> [Problem to work on]:
Write each line again exactly as it is, from the opening line of the records below through the one containing "Predicted starting complex, target", and add nothing.
:: Records provided
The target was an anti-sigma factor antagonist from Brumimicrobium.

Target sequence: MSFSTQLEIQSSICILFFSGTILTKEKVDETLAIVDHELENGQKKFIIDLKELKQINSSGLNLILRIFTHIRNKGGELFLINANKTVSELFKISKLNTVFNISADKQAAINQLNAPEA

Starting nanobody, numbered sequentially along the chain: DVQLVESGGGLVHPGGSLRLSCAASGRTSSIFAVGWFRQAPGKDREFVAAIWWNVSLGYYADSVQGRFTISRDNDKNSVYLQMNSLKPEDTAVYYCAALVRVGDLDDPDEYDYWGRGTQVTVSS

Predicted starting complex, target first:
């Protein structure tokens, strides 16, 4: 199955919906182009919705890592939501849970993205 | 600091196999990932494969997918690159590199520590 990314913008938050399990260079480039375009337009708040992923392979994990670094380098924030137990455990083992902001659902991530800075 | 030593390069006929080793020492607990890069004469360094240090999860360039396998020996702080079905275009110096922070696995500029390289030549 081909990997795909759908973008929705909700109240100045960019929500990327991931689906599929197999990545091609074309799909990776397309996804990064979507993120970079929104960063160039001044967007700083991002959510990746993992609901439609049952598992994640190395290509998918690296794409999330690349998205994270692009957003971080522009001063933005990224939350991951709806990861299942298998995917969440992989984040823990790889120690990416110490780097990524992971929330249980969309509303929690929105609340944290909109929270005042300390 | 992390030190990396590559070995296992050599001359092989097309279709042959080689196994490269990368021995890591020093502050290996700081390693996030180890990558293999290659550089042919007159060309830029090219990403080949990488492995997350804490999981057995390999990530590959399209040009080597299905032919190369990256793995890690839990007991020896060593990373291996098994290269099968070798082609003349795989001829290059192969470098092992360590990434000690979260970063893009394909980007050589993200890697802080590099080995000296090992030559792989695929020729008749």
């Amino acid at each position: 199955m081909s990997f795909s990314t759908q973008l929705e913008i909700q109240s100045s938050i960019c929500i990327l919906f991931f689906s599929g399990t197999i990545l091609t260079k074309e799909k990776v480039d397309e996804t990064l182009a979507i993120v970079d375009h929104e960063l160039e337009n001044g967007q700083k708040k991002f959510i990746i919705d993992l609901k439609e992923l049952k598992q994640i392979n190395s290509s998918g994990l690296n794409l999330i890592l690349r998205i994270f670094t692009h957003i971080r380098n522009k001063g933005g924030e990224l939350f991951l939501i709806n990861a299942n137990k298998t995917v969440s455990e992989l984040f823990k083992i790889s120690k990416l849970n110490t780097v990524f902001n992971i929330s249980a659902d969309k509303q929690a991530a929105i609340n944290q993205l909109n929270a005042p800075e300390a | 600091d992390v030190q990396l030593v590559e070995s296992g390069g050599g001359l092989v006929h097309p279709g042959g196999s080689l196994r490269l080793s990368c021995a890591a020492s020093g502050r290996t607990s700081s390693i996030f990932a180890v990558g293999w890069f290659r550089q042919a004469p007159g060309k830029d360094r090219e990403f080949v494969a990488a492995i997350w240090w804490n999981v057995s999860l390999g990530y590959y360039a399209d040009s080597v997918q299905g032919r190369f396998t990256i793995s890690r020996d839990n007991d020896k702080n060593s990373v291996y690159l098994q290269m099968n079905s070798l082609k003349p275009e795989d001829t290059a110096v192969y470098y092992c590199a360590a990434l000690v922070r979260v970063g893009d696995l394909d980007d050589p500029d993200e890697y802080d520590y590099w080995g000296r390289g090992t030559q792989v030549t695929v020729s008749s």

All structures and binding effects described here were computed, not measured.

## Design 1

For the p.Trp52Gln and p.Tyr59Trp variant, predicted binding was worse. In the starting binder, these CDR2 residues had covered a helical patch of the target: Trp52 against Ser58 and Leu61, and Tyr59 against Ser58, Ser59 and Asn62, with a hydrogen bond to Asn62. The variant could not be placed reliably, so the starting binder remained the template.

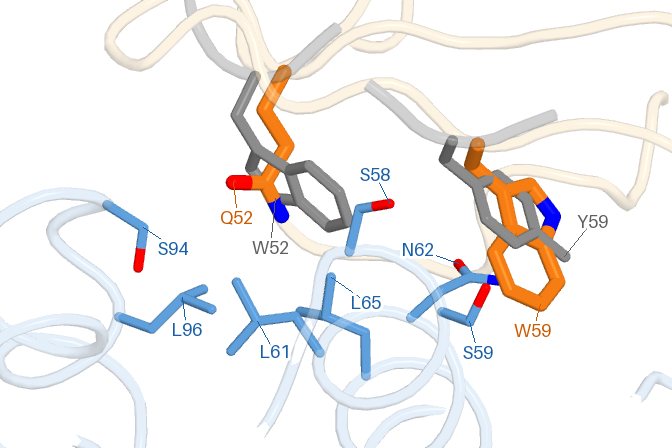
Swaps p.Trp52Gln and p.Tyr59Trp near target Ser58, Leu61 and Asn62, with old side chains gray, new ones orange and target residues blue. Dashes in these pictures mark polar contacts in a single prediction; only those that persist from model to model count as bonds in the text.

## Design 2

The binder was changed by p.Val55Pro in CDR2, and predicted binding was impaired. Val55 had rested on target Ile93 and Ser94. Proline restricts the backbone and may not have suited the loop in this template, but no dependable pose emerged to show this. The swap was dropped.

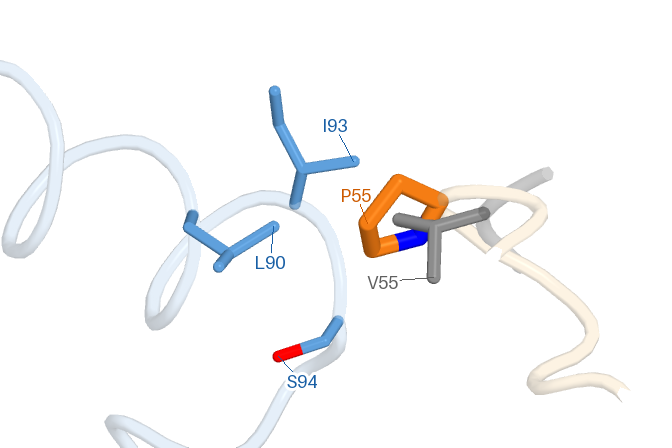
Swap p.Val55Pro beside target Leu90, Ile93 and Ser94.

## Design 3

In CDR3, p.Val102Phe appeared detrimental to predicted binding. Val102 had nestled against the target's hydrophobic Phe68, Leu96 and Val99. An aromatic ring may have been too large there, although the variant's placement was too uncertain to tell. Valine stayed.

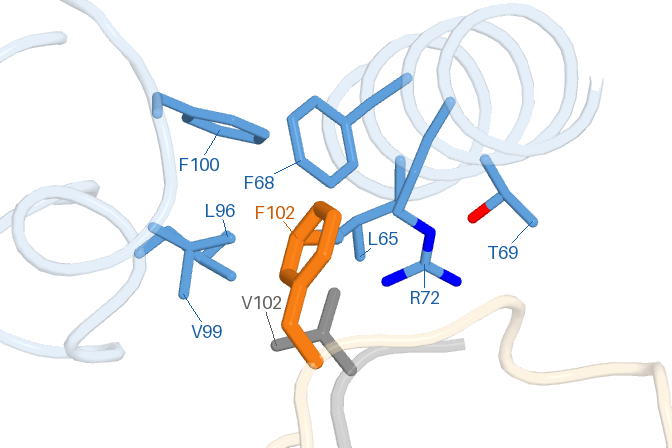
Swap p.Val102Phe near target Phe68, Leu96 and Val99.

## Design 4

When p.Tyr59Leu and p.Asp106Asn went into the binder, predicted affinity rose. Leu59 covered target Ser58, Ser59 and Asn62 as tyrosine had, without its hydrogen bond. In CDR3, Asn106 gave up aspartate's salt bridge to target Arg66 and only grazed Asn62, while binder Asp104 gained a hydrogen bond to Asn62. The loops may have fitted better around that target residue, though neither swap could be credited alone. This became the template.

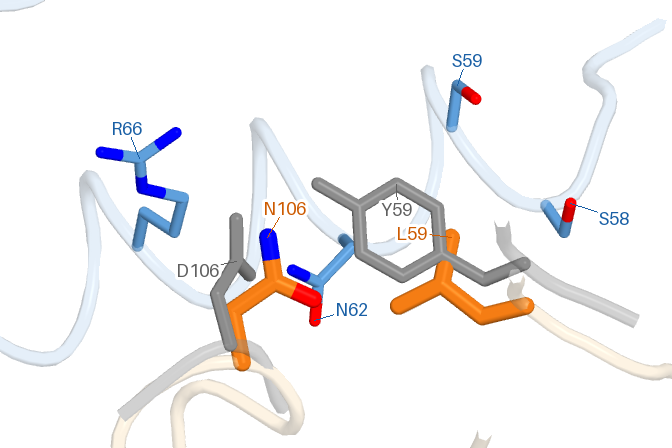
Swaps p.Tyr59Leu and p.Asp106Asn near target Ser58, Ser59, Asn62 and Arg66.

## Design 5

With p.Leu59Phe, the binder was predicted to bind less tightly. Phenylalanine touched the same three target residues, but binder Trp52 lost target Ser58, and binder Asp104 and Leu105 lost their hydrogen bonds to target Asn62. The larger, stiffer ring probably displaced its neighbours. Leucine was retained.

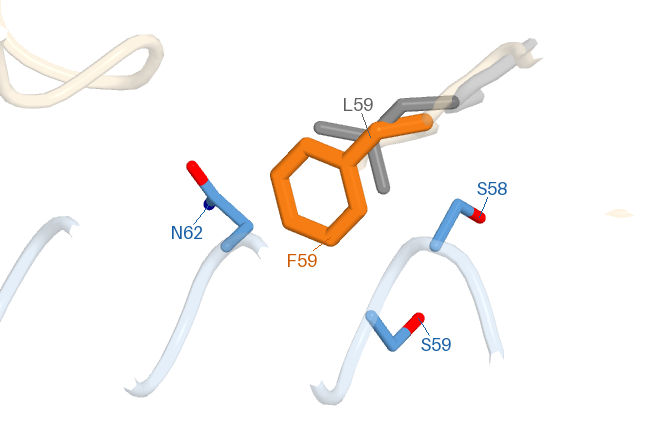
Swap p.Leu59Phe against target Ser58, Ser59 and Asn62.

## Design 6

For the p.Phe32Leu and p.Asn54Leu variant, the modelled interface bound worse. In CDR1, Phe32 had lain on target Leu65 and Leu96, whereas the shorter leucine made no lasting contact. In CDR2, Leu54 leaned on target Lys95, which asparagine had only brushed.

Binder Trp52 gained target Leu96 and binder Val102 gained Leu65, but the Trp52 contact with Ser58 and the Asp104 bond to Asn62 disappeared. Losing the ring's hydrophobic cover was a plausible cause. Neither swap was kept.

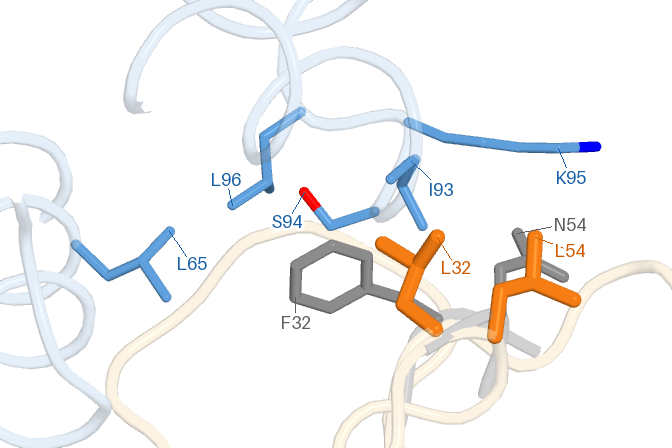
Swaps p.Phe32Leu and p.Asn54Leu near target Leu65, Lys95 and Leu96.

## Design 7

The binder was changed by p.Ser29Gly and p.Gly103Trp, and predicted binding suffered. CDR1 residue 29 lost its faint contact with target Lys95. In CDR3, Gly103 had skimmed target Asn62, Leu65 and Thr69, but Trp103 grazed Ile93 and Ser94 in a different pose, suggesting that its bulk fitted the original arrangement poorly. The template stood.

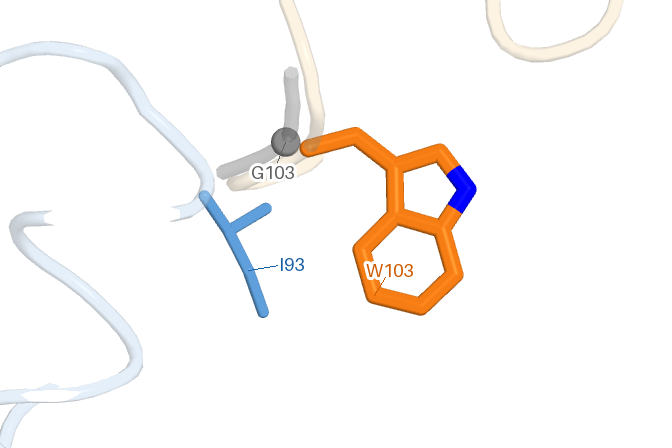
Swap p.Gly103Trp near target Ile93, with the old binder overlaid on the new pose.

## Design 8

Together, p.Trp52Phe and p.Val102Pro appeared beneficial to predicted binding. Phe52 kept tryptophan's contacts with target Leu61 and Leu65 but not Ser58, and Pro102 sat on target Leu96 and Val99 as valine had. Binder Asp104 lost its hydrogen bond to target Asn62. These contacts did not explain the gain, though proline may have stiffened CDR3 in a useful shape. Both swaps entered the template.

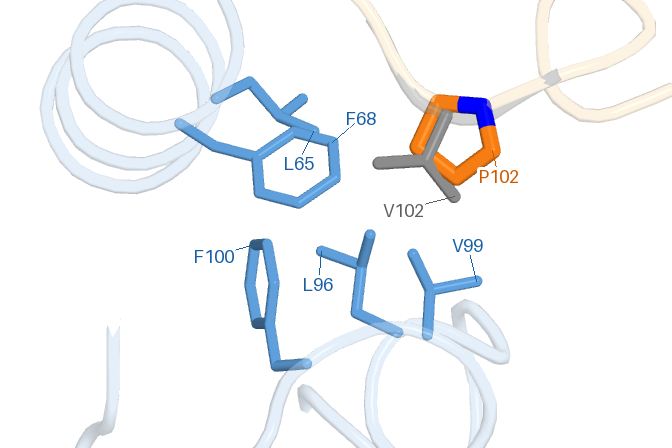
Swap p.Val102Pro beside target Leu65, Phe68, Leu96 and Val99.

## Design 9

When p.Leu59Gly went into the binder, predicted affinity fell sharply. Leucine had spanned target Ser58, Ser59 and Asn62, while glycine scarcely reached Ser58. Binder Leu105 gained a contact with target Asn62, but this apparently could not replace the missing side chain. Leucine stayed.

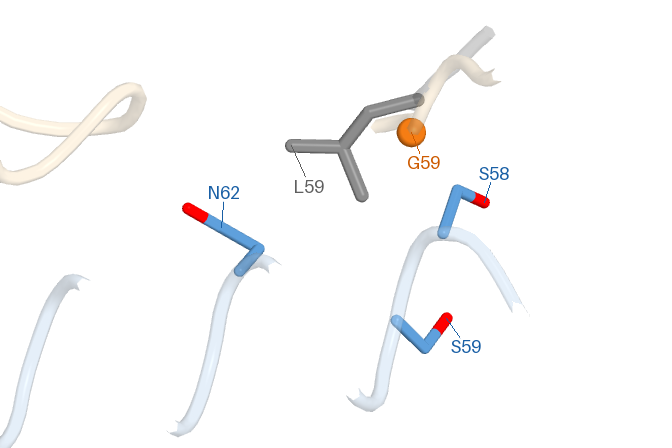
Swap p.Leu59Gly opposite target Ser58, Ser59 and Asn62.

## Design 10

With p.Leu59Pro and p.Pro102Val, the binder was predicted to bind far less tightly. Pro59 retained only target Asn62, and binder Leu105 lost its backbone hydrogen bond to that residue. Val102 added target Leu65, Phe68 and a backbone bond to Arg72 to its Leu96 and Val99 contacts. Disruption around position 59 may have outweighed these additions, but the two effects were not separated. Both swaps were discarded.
::::
> [Solution for this task]:
The target was an anti-sigma factor antagonist from Brumimicrobium.

Target sequence: MSFSTQLEIQSSICILFFSGTILTKEKVDETLAIVDHELENGQKKFIIDLKELKQINSSGLNLILRIFTHIRNKGGELFLINANKTVSELFKISKLNTVFNISADKQAAINQLNAPEA

Starting nanobody, numbered sequentially along the chain: DVQLVESGGGLVHPGGSLRLSCAASGRTSSIFAVGWFRQAPGKDREFVAAIWWNVSLGYYADSVQGRFTISRDNDKNSVYLQMNSLKPEDTAVYYCAALVRVGDLDDPDEYDYWGRGTQVTVSS

Predicted starting complex, target first:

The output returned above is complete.